Parallèlement, Surachart Bamrungsuk, politologue à l’Université Chulalongkorn, a déclaré qu’outre le mécontentement suscité par le fait que des armes de guerre ont été dérobées avec une relative facilité dans un camp militaire, les réactions et les réponses du Premier ministre et du chef des armées ont été perçues comme dépourvues de toute sensibilité. Ailleurs, un tel événement se serait probablement traduit par des témoignages de condoléances officiels, voire par des démissions.
En outre, les personnes qui manifestent le plus de mécontentement sont aussi celles qui se sont déjà montrées critiques à l’égard des autorités sur de nombreux autres points, a déclaré M. Surachart.
« C’est une accumulation de ressentiments des citoyens envers le gouvernement. La population estime qu’il est incapable de gérer les problèmes, notamment économiques. C’est une énième confirmation », a-t-il poursuivi.
Facteurs multiples
D’autre part, Panitan Wat-tanayagorn, politologue à l’Université Chulalongkorn et président du comité consultatif sur la sécurité auprès du Premier ministre, a déclaré que le sentiment public s’était accentué dans la mesure où le pays n’avait pour ainsi dire jamais connu d’événement d’une telle violence avec un tel nombre de victimes.

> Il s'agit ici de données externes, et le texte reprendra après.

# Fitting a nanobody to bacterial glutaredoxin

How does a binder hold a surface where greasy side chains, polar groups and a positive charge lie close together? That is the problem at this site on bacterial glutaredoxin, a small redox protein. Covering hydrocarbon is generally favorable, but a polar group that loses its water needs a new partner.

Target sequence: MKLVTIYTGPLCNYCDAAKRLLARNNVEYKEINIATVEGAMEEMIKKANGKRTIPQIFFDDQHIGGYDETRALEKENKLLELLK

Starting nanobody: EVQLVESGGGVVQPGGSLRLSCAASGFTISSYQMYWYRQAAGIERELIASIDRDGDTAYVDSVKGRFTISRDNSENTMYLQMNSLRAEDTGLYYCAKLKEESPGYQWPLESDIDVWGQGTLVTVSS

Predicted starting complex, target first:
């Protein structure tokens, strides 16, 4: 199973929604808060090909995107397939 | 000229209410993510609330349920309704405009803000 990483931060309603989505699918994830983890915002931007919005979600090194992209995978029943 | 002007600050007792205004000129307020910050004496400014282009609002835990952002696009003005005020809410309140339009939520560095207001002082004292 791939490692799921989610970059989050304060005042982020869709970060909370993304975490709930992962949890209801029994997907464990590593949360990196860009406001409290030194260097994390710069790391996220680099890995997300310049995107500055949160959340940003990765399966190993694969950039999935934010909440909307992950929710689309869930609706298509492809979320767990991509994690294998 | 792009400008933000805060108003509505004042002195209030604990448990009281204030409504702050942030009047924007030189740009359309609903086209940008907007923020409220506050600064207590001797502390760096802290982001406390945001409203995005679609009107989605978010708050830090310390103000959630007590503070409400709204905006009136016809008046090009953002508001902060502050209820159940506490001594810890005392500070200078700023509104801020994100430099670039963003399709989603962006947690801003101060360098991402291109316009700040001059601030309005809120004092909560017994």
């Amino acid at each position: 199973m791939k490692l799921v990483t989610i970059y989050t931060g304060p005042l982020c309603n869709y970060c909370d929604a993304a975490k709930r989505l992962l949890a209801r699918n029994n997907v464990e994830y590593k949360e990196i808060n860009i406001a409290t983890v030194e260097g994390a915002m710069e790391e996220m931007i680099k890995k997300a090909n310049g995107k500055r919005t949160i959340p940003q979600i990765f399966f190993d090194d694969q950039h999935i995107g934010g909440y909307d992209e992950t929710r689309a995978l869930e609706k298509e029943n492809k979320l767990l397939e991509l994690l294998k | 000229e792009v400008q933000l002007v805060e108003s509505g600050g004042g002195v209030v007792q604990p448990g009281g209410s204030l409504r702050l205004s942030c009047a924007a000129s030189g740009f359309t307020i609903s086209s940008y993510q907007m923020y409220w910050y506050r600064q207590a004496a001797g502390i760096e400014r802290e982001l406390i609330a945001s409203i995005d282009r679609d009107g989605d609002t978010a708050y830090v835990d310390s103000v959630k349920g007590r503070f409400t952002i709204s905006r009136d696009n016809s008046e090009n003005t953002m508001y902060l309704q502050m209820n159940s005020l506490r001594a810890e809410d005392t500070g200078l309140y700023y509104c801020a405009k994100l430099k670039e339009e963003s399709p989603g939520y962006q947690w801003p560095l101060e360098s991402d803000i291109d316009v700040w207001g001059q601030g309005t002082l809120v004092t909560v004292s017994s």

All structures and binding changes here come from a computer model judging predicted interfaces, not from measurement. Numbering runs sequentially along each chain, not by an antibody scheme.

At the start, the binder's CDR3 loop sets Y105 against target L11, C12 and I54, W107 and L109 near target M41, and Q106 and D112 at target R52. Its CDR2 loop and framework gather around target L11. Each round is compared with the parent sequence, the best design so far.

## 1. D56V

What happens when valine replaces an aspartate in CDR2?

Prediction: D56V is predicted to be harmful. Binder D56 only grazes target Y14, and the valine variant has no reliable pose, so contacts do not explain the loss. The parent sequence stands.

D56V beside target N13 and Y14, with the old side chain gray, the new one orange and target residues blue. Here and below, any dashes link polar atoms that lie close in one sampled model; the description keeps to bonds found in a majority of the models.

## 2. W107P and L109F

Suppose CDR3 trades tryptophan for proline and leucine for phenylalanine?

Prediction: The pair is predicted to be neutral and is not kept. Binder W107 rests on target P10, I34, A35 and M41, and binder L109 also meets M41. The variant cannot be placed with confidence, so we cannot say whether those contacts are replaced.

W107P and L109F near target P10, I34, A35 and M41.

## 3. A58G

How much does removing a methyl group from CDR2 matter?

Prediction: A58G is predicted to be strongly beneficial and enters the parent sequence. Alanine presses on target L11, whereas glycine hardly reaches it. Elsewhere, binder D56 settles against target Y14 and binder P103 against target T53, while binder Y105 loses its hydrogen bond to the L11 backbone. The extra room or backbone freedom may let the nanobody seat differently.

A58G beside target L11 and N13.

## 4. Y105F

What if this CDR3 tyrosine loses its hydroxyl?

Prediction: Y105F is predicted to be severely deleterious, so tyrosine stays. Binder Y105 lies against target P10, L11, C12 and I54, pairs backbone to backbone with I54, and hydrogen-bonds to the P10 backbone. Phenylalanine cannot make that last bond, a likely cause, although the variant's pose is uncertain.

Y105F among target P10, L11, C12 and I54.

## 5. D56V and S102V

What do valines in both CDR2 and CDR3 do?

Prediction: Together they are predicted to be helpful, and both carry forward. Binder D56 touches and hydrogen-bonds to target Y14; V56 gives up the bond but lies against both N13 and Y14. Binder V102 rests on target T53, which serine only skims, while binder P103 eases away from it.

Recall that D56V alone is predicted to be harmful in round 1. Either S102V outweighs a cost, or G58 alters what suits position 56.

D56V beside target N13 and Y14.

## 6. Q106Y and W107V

« De surcroît, l’incident a été amplifié par une intense couverture médiatique de la part des professionnels et des simples citoyens. Tout cela a été un choc pour nous », a-t-il confié.
M. Panitan a déclaré que le contexte militaire et les connaissances de l’auteur du massacre ont également soulevé un certain nombre de questions quant aux circonstances qui ont fait que l’armée et les agences de sécurité ont laissé cela se produire, sans qu’aucun signe annonciateur soit détecté.

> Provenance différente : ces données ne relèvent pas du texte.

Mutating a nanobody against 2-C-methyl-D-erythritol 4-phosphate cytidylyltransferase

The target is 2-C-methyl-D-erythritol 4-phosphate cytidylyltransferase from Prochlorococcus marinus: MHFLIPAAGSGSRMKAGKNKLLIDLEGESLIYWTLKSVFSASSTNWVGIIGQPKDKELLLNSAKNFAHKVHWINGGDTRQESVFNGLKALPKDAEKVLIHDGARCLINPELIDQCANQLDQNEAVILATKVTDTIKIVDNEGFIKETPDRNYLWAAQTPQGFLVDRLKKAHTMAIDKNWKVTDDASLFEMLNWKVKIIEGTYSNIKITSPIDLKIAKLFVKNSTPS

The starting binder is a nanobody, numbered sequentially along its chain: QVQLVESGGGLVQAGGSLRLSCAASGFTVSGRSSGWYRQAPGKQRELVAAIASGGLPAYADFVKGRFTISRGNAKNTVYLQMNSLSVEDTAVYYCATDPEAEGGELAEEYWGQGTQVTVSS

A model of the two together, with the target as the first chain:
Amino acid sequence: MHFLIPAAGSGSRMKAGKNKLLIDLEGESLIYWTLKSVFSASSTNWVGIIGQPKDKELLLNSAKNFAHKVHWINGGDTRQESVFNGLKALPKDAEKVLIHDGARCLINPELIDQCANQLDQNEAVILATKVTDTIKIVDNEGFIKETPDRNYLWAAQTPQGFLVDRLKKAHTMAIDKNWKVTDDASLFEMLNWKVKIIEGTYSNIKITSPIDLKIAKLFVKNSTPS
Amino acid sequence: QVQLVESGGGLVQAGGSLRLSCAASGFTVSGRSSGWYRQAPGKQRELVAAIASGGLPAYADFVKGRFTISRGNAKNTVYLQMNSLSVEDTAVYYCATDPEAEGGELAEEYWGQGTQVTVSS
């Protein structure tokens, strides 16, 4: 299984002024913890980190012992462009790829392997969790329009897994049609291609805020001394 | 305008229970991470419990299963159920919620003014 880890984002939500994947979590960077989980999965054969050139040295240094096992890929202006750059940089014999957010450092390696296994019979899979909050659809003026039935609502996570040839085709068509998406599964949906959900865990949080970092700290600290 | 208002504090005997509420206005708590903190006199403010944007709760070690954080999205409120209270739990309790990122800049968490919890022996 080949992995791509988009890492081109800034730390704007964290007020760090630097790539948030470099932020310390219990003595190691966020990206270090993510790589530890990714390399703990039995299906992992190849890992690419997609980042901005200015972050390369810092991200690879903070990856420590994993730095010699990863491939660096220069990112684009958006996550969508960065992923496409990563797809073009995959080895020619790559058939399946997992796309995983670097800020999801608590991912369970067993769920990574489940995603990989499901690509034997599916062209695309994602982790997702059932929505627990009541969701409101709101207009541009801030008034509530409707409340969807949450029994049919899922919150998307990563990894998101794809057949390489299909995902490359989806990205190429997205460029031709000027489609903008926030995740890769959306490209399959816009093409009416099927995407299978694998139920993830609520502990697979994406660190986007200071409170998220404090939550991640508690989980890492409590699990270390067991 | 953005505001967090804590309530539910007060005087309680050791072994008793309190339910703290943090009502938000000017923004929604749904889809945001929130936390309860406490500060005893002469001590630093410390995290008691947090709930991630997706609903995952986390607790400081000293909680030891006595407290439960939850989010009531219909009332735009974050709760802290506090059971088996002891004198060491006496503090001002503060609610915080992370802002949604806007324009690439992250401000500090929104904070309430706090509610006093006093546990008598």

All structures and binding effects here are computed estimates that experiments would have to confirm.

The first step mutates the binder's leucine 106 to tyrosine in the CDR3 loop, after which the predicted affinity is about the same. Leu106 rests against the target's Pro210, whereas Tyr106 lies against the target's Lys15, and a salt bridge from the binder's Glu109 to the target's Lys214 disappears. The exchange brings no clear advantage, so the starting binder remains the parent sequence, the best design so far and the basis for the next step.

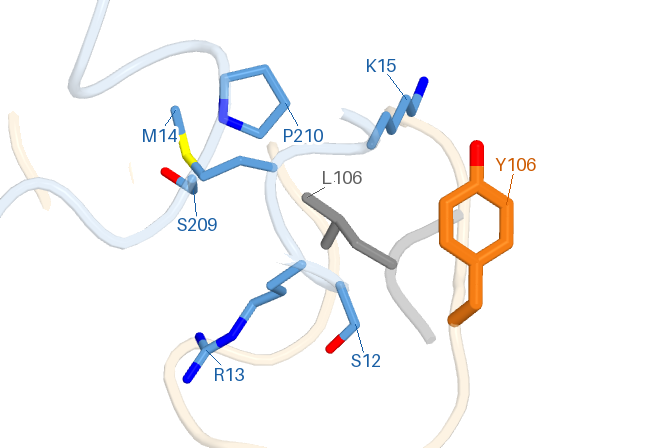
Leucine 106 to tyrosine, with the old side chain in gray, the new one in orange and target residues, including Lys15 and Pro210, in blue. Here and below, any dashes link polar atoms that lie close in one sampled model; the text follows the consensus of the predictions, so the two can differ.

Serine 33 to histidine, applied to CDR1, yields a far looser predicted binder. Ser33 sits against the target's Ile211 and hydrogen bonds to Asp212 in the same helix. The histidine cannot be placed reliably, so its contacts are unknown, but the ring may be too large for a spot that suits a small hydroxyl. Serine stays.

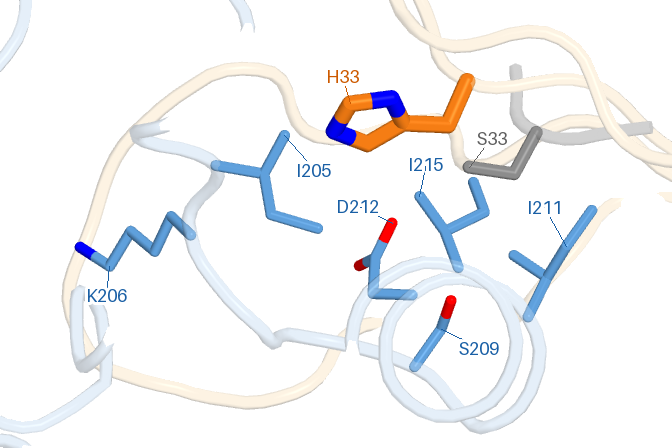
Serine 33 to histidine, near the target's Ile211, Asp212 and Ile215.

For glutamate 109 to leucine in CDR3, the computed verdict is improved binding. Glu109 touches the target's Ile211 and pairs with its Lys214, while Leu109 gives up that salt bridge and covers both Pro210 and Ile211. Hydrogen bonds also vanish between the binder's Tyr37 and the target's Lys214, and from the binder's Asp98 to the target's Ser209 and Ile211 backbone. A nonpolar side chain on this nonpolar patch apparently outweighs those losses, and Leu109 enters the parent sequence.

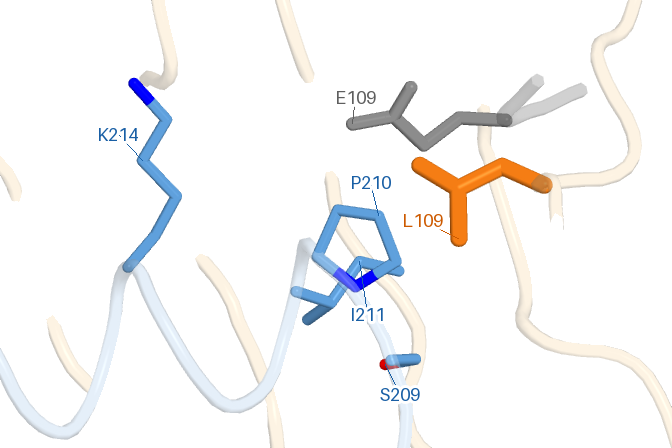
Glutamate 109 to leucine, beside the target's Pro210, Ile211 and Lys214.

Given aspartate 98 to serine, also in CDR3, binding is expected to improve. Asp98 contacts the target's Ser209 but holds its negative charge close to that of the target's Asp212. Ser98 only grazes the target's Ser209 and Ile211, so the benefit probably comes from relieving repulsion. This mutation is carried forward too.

En réponse aux appels en faveur d’une refonte de l’armée, le politologue souhaite une réforme de la gestion des armes et le décloisonnement de la hiérarchie.
« Si un tel incident se répète dans un ou deux mois, nous devrons sans doute nous pencher sur la structure de l’armée. Sinon, cette réforme pourrait ne pas apparaître comme aussi urgente qu’on le pense », a-t-il ajouté.
De son côté, le porte-parole de la défense, Kongcheap Tantrawanit, a estimé que l’incident résultait d’un conflit personnel et ne découlait pas du système militaire.
« Cela ne s’est jamais produit auparavant. Accuser l’armée d’abus de pouvoir n’a pas de sens. Les soldats qui servent dans les rangs sont issus de la population civile. Nous en faisons partie et nous travaillons pour ses intérêts. S’il y a un comportement inapproprié, ils peuvent introduire des réclamations par de nombreux moyens », a-t-il lancé.